Das Internationalität auch Konflikte bergen kann, haben auch die Anwohner*innen festgestellt. Es war die marokkanische Gemeinschaft, die im Jahr 2012 auf die Polizei zukam und die Zusammenarbeit suchte. Daraus entstanden Runde Tische und auch die Stelle des Kontaktbeamten für interkulturelle Angelegenheiten, die viele Jahre von Dirk Sauerborn besetzt war. Viele Aktivitäten sind im Viertel entstanden. Ein gutes Beispiel ist der Verein Königinnen und Helden. Neben ihrem Standort an der Linienstraße, bauen Andrea Abbing und ihr Team gerade den alten Waschsalon an der Querstraße zu einem neuen Treffpunkt aus. Zielgruppe sind nicht nur die Oberbilker Kinder aller Nationalitäten, auch Frauentreffs und Angebote für alle gehören dazu.

Andrea Abbing (3.v.r.) erklärt das neue Projekt von Königinnen und Helden
Wer mit offenen Augen durch das Viertel geht, findet zahlreiche künstlerische Aspekte.

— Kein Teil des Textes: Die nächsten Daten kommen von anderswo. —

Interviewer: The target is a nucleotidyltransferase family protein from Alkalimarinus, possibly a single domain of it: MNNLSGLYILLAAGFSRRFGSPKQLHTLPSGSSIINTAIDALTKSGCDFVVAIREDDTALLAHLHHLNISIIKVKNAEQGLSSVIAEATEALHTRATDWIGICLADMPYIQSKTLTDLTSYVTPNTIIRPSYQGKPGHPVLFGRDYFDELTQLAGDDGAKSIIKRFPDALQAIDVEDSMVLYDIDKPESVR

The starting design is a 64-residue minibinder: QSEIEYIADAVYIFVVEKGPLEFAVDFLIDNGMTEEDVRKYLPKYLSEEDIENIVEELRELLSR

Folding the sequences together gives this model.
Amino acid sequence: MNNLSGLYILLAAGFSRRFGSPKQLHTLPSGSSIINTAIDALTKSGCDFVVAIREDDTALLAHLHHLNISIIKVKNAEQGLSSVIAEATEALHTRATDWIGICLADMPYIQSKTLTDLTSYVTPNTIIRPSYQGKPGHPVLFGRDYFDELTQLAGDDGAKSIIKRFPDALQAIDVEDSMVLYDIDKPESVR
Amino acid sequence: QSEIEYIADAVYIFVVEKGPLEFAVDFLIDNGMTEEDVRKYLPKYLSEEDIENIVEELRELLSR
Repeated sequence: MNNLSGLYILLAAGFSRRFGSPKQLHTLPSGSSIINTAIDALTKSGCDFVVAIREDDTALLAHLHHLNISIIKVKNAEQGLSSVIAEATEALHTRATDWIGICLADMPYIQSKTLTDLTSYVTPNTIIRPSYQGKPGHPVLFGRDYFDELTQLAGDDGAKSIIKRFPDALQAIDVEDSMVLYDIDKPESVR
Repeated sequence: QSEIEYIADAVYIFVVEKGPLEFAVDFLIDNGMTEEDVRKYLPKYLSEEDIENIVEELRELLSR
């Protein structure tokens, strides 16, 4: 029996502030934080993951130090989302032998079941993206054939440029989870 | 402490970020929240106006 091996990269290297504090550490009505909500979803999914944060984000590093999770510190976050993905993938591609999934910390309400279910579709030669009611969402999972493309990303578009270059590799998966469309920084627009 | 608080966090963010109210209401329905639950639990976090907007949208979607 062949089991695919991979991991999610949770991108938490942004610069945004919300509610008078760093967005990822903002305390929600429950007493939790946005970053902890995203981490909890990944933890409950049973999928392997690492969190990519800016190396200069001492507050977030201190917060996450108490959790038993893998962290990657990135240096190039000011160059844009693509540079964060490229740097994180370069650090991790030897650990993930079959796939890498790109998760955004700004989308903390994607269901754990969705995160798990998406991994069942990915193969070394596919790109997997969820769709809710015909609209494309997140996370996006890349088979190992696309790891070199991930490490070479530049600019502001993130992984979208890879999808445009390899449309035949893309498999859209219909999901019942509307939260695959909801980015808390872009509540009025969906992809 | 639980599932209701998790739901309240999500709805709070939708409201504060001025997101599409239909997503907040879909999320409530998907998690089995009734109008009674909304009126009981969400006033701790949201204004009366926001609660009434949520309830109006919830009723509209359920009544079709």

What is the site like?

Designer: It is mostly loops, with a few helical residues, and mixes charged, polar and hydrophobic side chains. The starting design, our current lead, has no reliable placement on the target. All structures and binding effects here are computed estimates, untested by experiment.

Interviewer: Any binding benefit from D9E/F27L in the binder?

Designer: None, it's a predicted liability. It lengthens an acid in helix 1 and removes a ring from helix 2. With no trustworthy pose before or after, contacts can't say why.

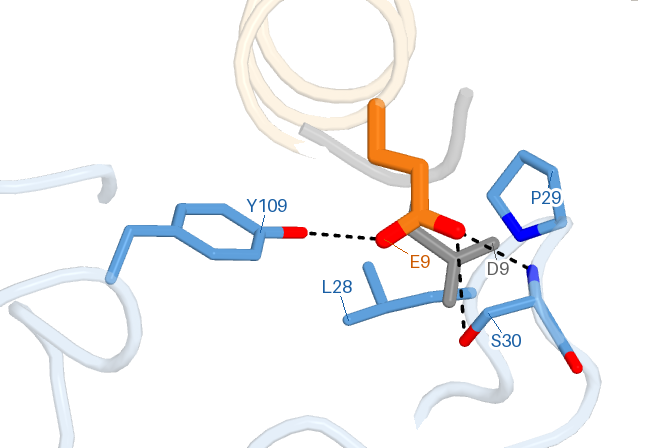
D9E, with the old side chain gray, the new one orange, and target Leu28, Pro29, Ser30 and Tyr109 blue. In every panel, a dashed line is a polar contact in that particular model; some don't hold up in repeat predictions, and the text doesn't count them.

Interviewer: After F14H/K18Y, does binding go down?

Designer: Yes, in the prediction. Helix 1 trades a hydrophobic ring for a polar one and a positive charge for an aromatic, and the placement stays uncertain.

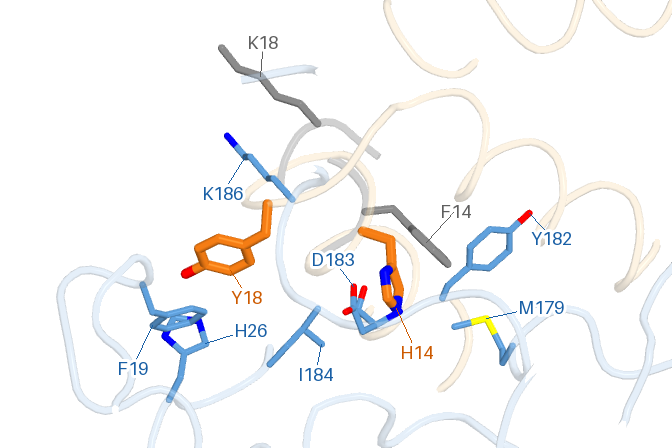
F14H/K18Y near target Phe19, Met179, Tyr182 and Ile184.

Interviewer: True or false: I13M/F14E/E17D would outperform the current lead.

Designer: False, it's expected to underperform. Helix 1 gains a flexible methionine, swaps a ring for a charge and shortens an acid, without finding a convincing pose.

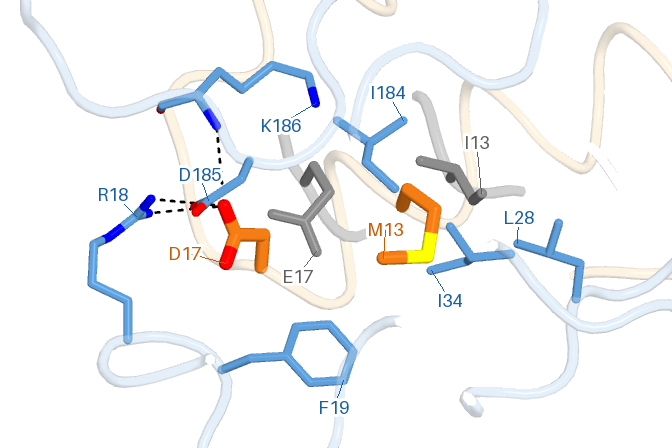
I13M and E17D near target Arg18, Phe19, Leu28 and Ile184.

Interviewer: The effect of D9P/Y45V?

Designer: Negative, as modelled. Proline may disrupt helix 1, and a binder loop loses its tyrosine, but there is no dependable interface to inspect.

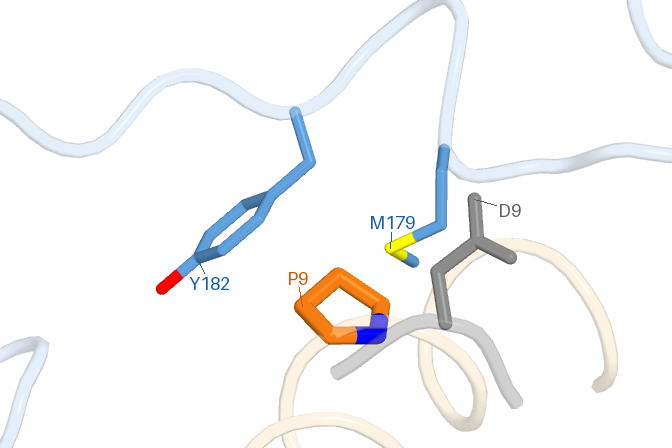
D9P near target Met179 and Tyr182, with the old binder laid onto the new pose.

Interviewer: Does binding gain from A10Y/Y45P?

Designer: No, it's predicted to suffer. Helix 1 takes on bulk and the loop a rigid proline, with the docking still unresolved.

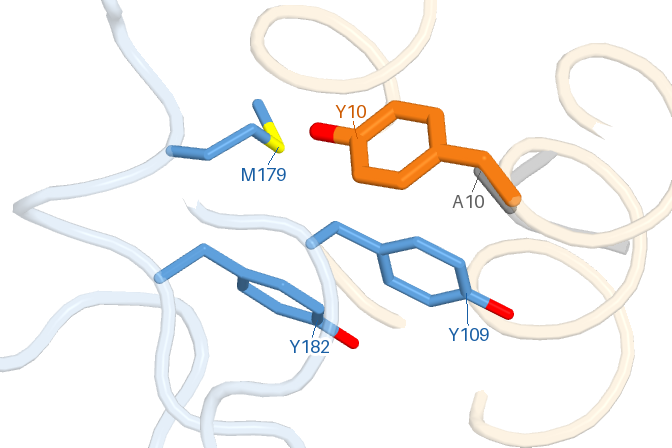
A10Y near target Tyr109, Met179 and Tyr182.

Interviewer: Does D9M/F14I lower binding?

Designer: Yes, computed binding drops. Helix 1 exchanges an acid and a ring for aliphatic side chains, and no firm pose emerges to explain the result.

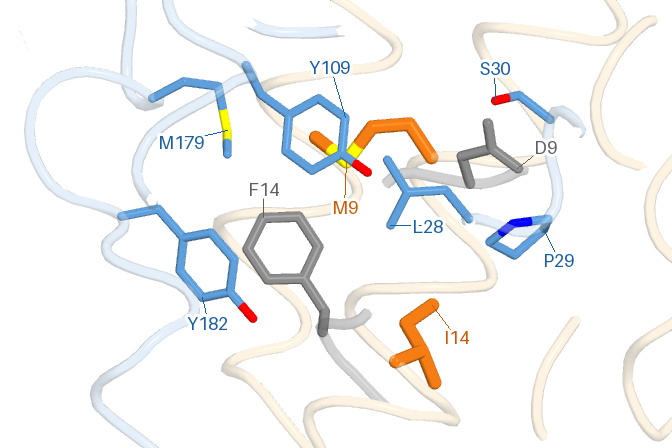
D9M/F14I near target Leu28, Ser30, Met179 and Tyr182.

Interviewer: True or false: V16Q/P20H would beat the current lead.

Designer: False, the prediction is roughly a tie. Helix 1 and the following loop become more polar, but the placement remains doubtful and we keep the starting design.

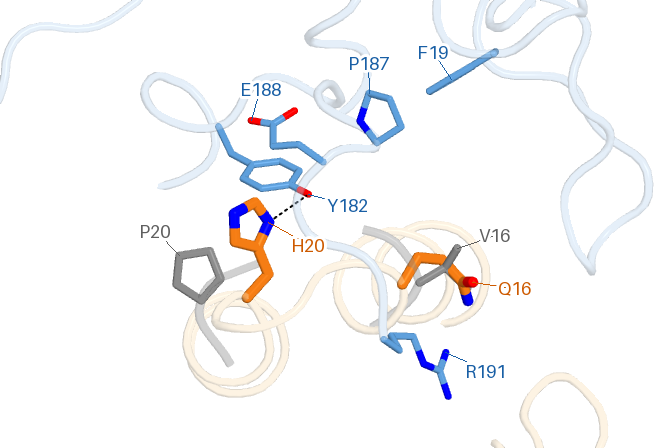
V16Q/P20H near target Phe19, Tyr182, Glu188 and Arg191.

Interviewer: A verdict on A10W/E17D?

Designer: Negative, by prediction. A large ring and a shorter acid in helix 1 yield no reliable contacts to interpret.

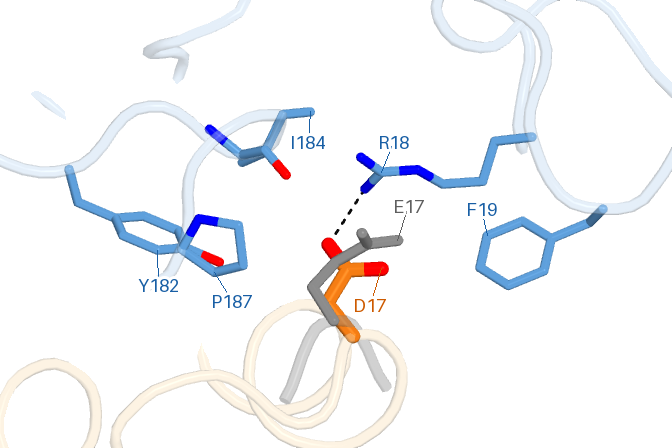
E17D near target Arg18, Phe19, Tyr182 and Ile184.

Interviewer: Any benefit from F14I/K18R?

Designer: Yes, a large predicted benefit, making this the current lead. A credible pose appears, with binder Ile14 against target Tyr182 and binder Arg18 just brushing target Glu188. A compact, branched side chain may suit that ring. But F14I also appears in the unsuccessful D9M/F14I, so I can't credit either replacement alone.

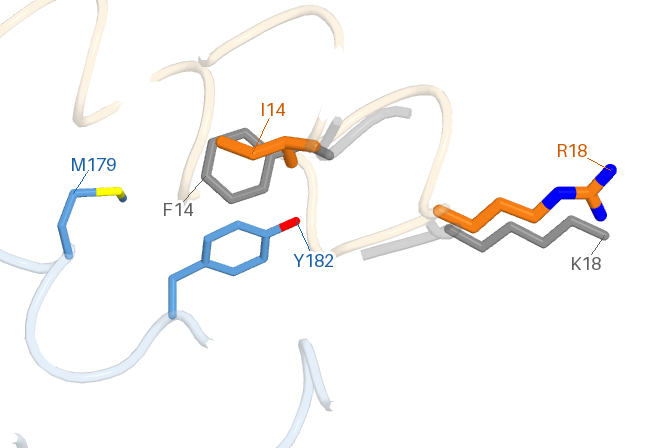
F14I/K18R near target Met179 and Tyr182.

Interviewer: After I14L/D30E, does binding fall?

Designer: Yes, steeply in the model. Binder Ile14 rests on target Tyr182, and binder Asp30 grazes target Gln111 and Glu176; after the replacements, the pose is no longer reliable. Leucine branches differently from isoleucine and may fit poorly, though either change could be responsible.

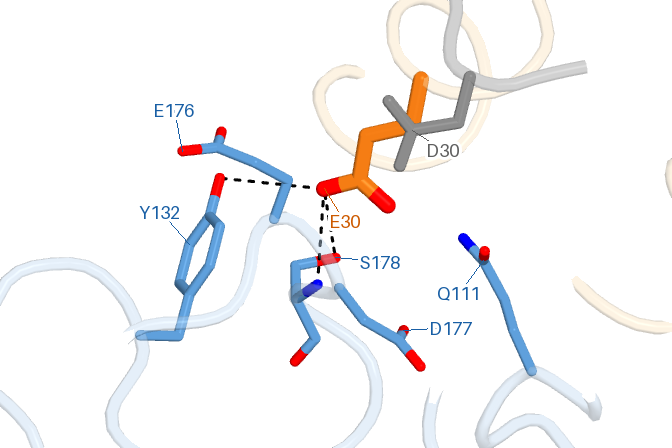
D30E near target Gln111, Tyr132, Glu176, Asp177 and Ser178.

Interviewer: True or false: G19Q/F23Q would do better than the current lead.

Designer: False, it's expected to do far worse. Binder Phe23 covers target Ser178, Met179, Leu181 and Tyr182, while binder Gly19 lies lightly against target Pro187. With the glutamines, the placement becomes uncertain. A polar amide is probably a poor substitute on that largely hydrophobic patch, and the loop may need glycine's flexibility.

Künstlerin Inge Sauer organisiert mit der Demokratiewerkstatt Oberbilk Rundgänge, denn Künstler der Düsseldorfer Malerschule sind Namensgeber für verschiedene Straßen im Viertel. Beispielsweise Carl Friedrich Lessing, dessen Bild an einer Hauswand an der Ecke Lessing- und Dreiecksstraße angebracht ist.

An verschiedenen Stellen trifft man in Oberbilk auf Kunst – hier das Portät von Carl Friedrich Lessing
Der Rundgang führte weiter durch Lebensmittelgeschäfte, zum Mintropplatz und endete schließlich in den Räumen von Flüchtlinge Willkommen in Düsseldorf. Dort nutzen noch viele Teilnehmer*innen die Gelegenheit zum Austausch über die gesammelten Erlebnisse. Und eins wurde deutlich, beim nächsten Gang durchs Viertel werden sie es mit anderen Augen sehen.